The AGC’s complaint comes while it also pursues contempt of court charges against Li Shengwu, Lee Hsien Yang and Lee Suet Fern’s son.
Li, an assistant professor of economics at Harvard University, has been charged for a private Facebook post where he shared a link to a news article on the Lee family feud with an added comment that said the government is “very litigious” and has a “pliant court system.”
The family split can now even be seen along more political lines. Lee Hsien Yang recently expressed support for Leong Sze Hian, a financial advisor and former president of human rights group Maruah, who the prime minister is personally suing for defamation.
Leong had shared an article on Facebook alleging that Lee Hsien Loong was a key investigation target in Malaysia’s ongoing 1MDB scandal. Although the post had gone viral, Leong is so far the only person being sued by Lee for defamation.
When Leong announced that he would countersue the prime minister for allegedly abusing court process, Lee Hsien Yang acknowledged that he was a donor to Leong’s legal fund.

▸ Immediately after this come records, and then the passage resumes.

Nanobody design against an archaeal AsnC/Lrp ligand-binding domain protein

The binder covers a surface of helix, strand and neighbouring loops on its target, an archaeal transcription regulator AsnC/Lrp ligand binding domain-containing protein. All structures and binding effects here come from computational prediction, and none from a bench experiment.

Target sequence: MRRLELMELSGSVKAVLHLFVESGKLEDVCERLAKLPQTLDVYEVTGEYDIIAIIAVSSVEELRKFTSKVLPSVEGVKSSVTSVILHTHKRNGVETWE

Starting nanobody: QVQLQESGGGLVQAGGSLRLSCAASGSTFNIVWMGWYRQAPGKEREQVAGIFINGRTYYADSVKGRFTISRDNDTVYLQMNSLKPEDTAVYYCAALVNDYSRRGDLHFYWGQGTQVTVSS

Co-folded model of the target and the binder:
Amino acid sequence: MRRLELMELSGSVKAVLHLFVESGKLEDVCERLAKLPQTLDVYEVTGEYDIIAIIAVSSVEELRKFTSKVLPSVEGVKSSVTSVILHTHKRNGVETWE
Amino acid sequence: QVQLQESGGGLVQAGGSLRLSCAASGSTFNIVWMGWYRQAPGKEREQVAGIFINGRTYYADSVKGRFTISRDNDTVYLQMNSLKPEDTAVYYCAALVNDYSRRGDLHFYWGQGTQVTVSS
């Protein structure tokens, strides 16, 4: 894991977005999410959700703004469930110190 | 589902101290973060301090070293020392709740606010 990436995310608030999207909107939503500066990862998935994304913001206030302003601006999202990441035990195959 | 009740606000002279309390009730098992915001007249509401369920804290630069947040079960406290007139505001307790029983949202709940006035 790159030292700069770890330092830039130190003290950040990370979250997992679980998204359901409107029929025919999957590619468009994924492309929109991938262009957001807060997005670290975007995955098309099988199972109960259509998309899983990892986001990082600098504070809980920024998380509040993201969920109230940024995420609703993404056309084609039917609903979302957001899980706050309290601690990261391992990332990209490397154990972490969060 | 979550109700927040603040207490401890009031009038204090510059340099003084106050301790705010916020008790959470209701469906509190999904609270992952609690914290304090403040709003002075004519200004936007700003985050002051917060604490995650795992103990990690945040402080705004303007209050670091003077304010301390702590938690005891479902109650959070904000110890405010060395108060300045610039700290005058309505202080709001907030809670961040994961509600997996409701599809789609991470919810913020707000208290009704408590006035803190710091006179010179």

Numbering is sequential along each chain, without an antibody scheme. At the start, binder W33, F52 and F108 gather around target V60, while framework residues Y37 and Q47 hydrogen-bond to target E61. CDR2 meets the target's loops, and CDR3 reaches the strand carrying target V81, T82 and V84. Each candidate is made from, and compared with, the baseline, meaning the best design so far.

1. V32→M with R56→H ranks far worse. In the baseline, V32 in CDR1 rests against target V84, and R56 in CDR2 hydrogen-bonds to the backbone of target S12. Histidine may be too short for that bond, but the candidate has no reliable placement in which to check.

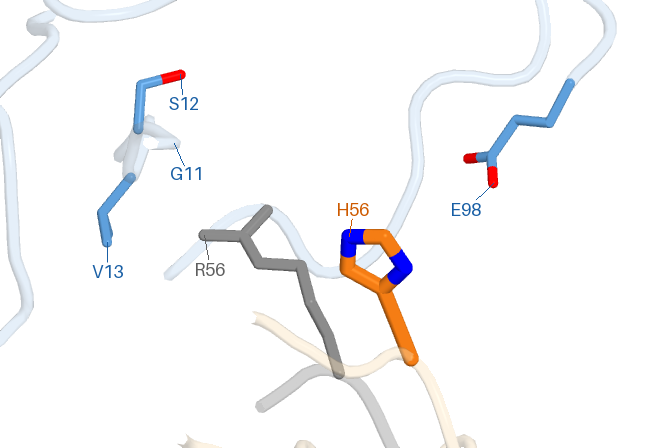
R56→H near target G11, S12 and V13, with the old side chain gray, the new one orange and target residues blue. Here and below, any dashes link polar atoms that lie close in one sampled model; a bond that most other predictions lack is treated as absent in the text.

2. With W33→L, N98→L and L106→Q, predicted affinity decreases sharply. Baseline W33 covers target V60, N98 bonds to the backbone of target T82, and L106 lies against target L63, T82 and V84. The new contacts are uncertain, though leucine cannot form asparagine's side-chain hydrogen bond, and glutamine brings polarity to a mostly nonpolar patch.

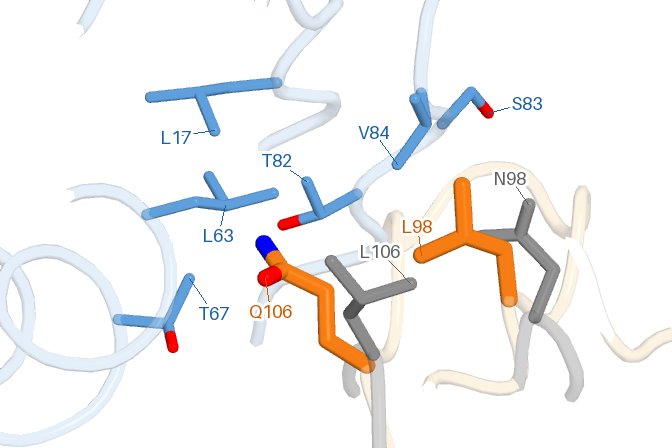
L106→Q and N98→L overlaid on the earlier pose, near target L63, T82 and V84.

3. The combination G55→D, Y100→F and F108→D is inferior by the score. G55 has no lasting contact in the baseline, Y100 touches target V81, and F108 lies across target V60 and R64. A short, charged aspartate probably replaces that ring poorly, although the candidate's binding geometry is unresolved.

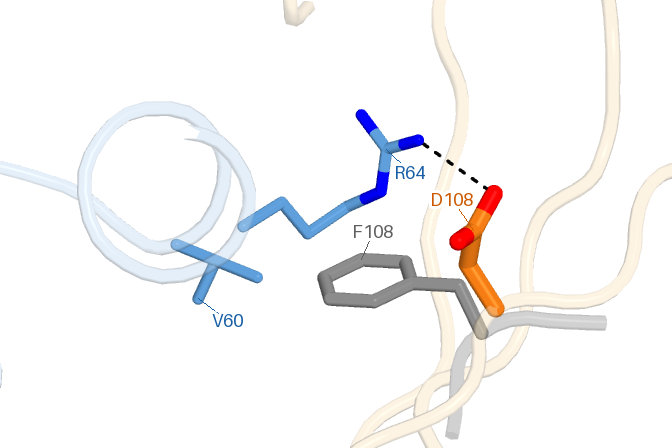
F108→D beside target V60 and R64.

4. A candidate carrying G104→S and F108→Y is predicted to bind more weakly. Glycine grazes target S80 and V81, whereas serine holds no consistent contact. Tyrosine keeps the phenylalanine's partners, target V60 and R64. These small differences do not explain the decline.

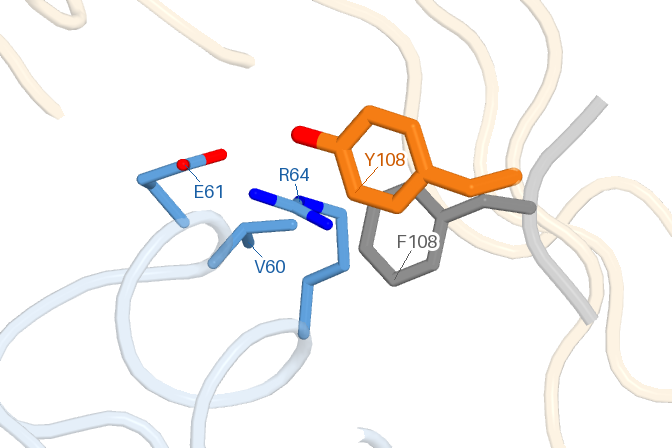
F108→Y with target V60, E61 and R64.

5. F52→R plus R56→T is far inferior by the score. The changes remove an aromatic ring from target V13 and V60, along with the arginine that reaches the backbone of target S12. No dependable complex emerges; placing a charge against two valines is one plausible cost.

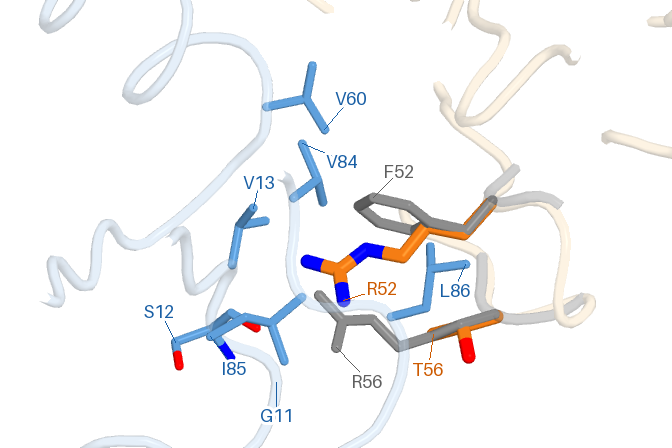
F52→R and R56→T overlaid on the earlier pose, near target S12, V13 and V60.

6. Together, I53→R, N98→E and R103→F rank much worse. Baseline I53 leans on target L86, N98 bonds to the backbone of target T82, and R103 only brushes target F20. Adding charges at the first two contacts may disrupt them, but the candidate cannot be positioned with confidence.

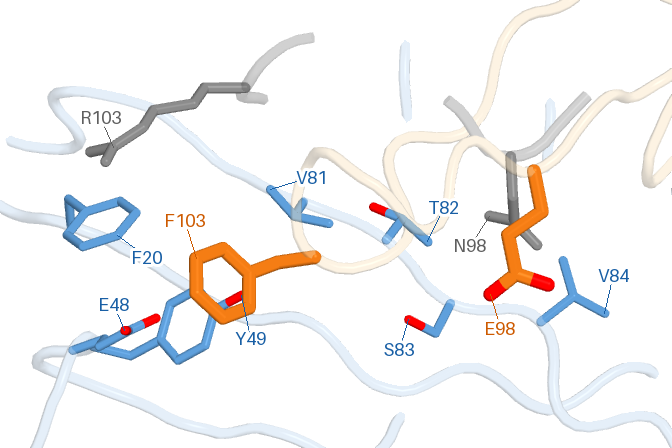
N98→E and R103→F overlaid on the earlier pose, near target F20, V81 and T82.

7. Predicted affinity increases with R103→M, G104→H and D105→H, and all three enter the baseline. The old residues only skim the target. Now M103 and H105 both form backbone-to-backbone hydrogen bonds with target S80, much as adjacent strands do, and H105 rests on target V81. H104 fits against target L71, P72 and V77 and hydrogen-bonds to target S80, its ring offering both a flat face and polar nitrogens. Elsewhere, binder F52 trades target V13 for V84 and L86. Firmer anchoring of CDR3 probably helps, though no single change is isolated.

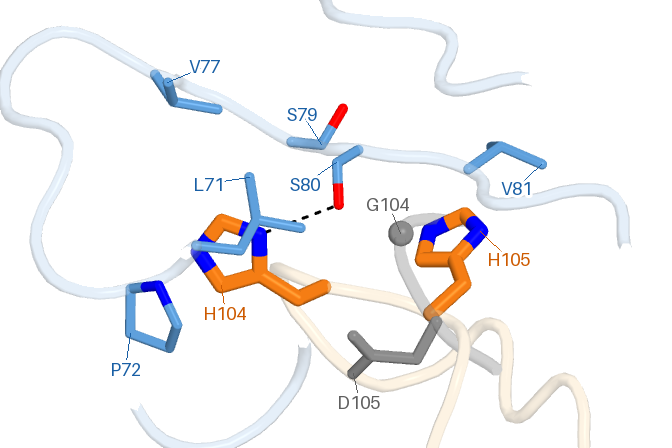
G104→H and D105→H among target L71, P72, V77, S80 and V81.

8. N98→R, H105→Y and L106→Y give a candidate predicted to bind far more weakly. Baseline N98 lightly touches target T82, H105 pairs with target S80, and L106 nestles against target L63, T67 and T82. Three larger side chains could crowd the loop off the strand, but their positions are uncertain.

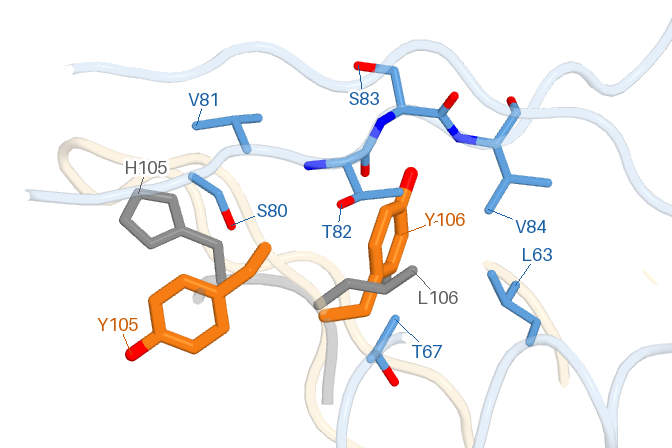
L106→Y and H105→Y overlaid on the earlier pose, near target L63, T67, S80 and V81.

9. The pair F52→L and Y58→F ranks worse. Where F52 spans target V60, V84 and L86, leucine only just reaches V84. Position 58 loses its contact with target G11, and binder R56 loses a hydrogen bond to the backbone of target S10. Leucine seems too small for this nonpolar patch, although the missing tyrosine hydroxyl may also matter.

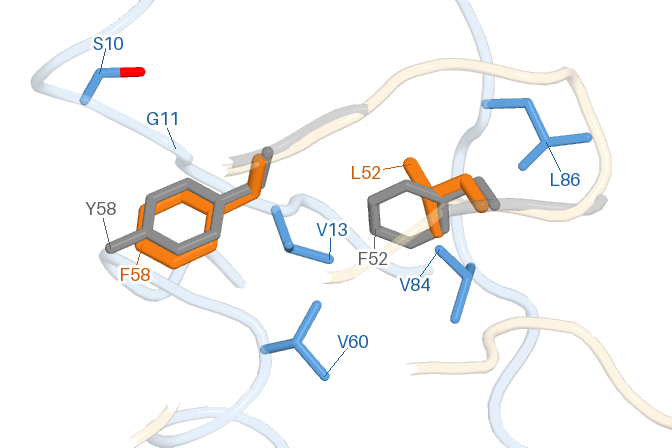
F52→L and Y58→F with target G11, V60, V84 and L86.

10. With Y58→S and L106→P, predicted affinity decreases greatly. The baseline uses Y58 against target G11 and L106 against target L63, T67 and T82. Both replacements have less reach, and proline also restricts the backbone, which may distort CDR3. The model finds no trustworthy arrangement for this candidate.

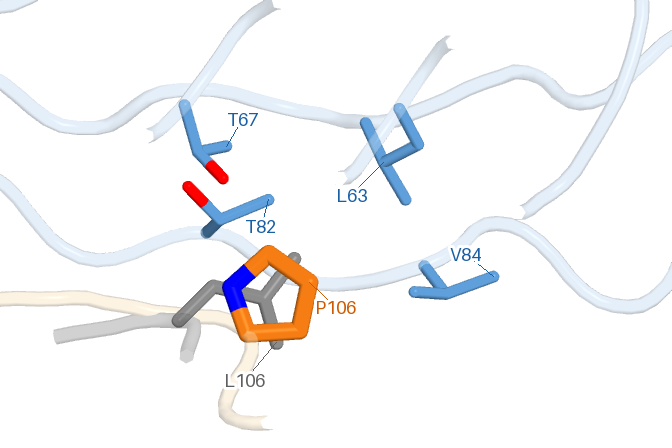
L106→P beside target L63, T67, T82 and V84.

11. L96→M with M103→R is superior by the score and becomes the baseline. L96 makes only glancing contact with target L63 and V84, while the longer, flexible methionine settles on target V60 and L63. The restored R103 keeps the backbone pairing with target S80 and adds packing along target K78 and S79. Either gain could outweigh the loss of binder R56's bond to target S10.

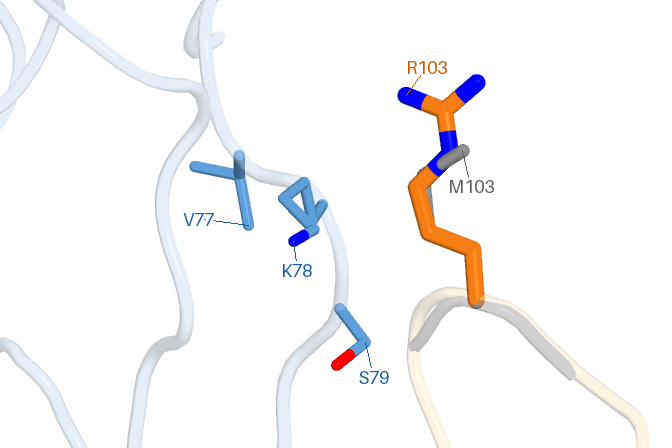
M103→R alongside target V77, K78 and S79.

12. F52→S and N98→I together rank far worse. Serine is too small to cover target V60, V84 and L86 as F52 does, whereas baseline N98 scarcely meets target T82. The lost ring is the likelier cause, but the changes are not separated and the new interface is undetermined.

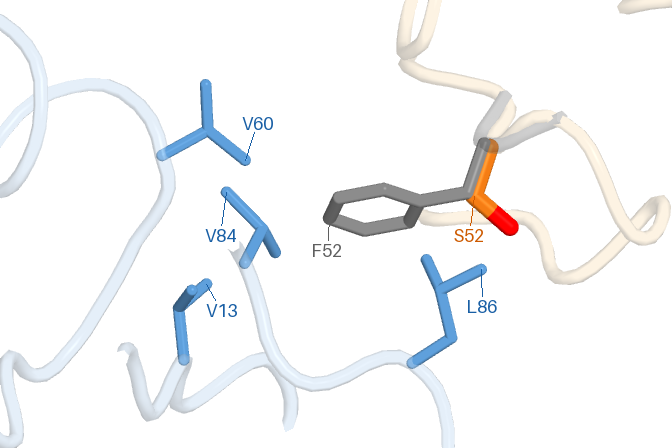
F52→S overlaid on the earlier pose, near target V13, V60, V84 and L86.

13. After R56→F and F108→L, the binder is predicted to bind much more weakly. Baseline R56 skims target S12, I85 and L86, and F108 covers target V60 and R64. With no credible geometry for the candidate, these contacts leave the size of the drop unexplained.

In rekindling the feud, Lee Wei Ling took issue with the timing and motivation of the AGC’s complaint. Even though Lee Suet Fern’s involvement in the will was first raised in 2017, no complaint was filed at that time.
“Lee Kuan Yew, a highly regarded lawyer, never complained about his will. No beneficiary has complained to the Law Society, not even [Lee] Hsien Loong who was advised by Lucien Wong (previously his personal lawyer [and] now [Attorney General]),” Lee Wei Ling wrote on January 6.
“Why therefore this new attack on our father’s will? Why is this being initiated now, and by the AGC, after all this time? Our view is that this action is wholly without merit.”
Attorney General Lucien Wong was appointed to his position in January 2017, having previously served as Lee Hsien Loong’s personal lawyer. The AGC said in its statement that Wong has recused himself in the case, apparently to avoid any conflict of interest.